Si lo anterior lo trasladamos al ámbito de los tributos, no puedo resistirme a preguntarme si existe o no en España una verdadera cultura cívico tributaria. Y la verdad es que la respuesta es preocupantemente negativa. ¿Por qué? Intentando simplificar, porque no se educa a nuestros niños y jóvenes en el deber cívico de contribuir ni en la razón por la que las Administraciones públicas financian, total o parcialmente, determinados servicios públicos. En definitiva, no se educa en el deber de contribuir entendido como valor, y no como obligación, ni en su más profunda razón de ser: la justa redistribución de la riqueza como un exponente de la solidaridad. Al problema ya de por si importante, hay que añadir el déficit de conocimientos, tanto de los educadores como de los ciudadanos en general, y la tozudez de la Administración en vivir al margen de la realidad convencida que la vía adecuada para atajar el fraude es la coercitiva. No es así de extrañar que la percepción de muchos ciudadanos sea la de que se pagan muchos impuestos y que la lucha contra el fraude es insuficiente. Si a lo anterior, que no es poco, le añadimos un complejo sistema tributario, una conflictividad elevada, fruto, en su mayor parte, de una legislación confusa e imprecisa, los no pocos privilegios fiscales, y el cada vez mayor antagonismo Administración-administrado, como si de dos eternos rivales se tratara, no es difícil entender que la solución no es fácil.
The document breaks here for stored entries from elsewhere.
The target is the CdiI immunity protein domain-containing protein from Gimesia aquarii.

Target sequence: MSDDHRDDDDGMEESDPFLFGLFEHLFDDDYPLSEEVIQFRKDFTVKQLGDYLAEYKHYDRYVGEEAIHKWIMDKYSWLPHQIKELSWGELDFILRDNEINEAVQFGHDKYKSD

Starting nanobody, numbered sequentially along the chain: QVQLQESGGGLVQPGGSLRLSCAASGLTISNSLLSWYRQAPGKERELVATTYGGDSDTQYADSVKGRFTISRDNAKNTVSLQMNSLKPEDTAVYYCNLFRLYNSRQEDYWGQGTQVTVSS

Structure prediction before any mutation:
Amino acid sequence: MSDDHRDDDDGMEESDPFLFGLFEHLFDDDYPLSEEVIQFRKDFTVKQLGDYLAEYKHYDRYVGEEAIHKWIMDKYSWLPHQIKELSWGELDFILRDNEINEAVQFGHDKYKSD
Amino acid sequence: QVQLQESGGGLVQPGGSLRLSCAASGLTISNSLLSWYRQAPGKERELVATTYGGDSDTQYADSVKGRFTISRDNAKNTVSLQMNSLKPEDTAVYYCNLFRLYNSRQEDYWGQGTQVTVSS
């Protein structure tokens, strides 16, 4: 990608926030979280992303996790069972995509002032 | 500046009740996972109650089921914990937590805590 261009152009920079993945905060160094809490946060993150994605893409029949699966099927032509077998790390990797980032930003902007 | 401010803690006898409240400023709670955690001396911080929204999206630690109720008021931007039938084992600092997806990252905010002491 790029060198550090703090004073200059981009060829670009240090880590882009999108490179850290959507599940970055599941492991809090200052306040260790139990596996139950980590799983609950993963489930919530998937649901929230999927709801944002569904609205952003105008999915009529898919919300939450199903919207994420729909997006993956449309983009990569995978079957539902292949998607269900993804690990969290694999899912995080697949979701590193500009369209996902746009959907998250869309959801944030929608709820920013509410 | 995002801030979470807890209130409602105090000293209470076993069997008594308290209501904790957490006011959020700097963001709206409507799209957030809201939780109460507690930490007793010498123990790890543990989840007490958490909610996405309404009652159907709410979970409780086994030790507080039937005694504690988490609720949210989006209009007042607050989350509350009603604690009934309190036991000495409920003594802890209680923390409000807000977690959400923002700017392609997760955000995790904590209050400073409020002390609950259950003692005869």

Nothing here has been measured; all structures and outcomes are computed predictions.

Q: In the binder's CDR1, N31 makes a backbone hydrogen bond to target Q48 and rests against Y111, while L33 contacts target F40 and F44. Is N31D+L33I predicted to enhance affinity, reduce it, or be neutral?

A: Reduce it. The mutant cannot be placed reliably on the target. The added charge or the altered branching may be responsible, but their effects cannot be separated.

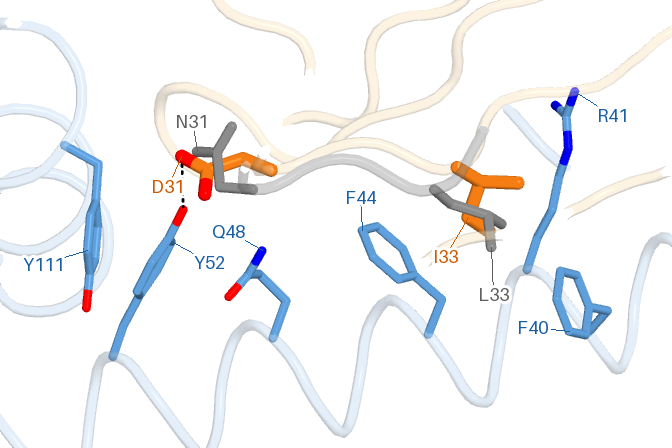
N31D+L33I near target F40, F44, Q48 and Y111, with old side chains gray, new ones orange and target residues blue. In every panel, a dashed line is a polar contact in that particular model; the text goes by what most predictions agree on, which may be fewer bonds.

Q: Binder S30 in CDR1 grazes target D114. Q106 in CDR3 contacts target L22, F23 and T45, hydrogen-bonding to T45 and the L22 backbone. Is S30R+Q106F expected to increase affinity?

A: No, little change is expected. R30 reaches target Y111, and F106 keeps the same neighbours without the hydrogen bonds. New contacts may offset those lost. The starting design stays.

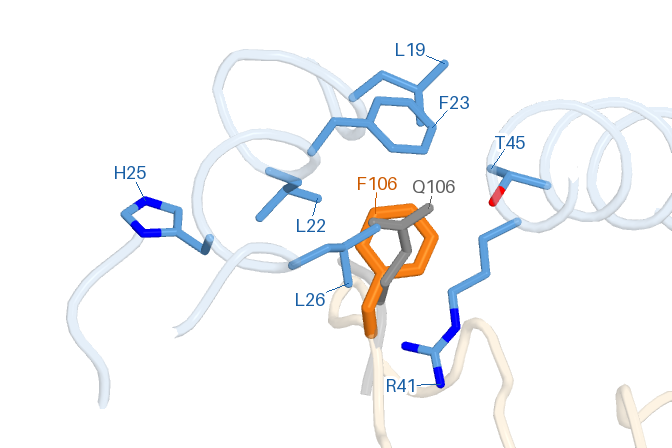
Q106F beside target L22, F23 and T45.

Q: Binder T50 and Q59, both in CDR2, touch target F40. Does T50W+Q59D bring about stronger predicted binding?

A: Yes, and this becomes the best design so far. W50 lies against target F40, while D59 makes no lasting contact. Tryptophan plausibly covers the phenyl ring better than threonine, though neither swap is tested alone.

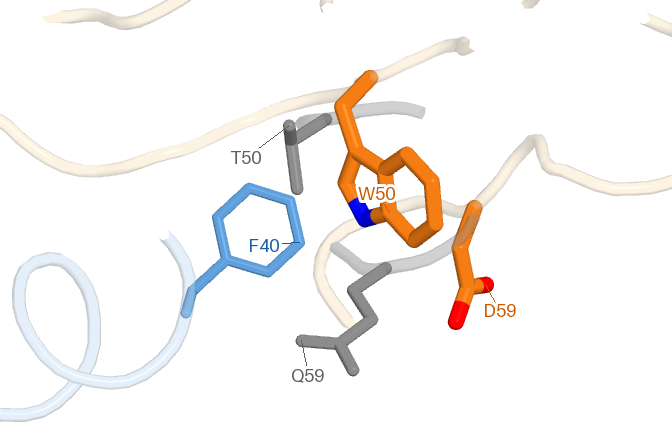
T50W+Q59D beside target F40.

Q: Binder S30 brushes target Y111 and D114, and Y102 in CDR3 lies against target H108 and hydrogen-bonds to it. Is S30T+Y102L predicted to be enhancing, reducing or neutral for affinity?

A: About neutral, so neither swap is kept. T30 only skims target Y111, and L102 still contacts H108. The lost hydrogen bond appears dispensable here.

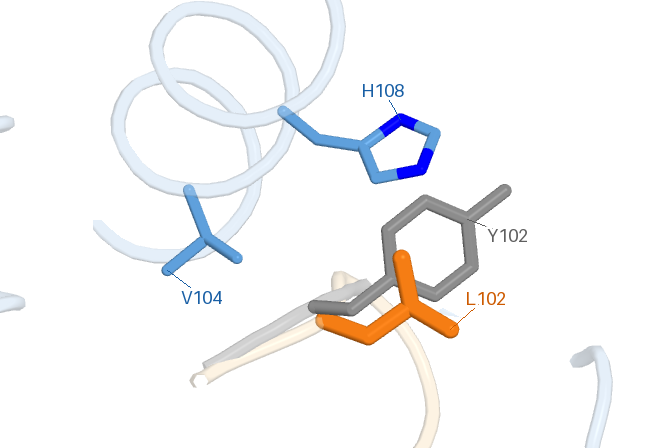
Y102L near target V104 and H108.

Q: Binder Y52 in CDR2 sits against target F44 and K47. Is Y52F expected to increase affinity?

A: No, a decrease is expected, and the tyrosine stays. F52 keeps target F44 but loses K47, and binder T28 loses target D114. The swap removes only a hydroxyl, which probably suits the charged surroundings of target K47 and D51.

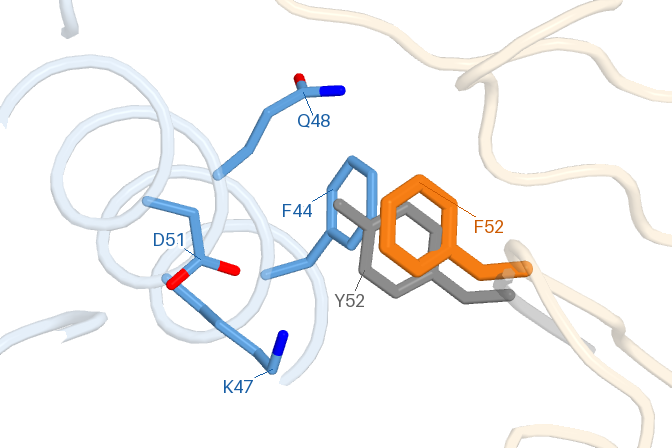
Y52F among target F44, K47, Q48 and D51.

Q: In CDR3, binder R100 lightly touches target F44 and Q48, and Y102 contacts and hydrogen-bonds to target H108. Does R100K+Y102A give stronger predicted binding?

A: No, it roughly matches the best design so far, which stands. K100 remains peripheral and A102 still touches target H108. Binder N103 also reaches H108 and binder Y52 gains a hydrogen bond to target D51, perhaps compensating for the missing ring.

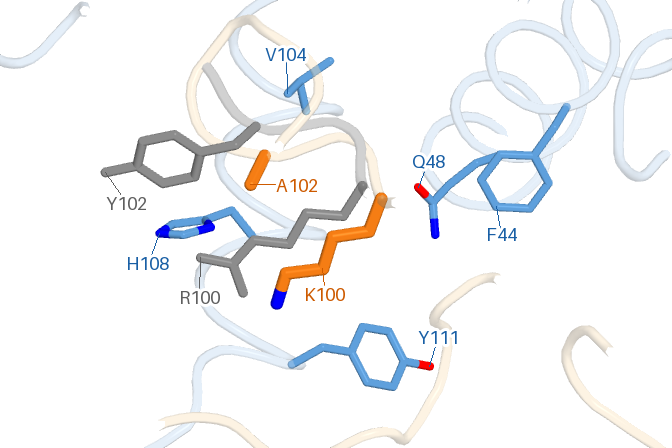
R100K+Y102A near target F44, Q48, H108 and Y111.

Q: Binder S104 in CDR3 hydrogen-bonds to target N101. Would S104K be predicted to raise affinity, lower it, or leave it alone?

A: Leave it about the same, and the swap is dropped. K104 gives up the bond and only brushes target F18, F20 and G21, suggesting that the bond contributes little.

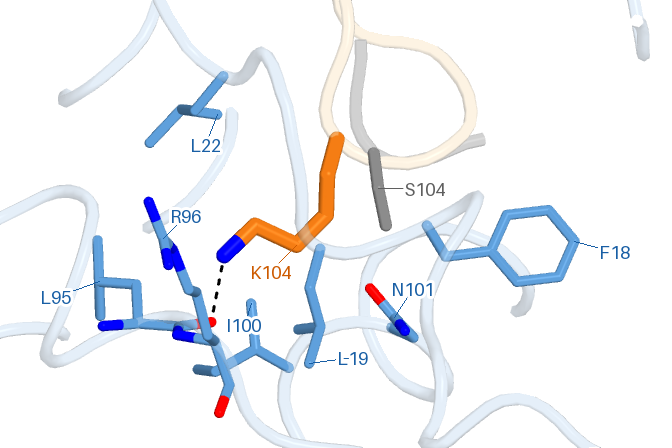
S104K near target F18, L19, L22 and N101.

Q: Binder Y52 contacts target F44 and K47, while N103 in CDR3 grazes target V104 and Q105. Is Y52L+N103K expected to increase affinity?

Contestémonos sino con franqueza a la siguiente pregunta: ¿cuántos de nosotros comentamos positivamente lo que pagamos de impuestos y los servicios que recibimos a cambio?.

El problema, sin embargo, tiene solución aunque tal vez diferente a la que pensamos. La educación cívico tributaria, siendo esencial, no es suficiente. La confianza en la Administración exige ejemplaridad, y ésta obliga, a su vez, a ser transparente. No basta que los Presupuestos de las Administraciones públicas estén en internet.

Es necesario un esfuerzo por informar y comunicar de verdad con el ciudadano más allá de lo que estamos habituados y exigimos, implicándolo en un proyecto común. Y es necesaria también una especial voluntad de servicio por parte de quienes nos administran, incluidos los funcionarios.

No basta, pues, con una adecuada educación cívico tributaria, sino que ésta ha de ir acompañada de una legislación clara y precisa, de una Administración ejemplar por su transparencia y de una voluntad real de servicio al ciudadano. De lo contrario, no nos ha de extrañar que, como ahora se dice, pasemos de todo, y acabe siendo verdad aquello de paga y corre.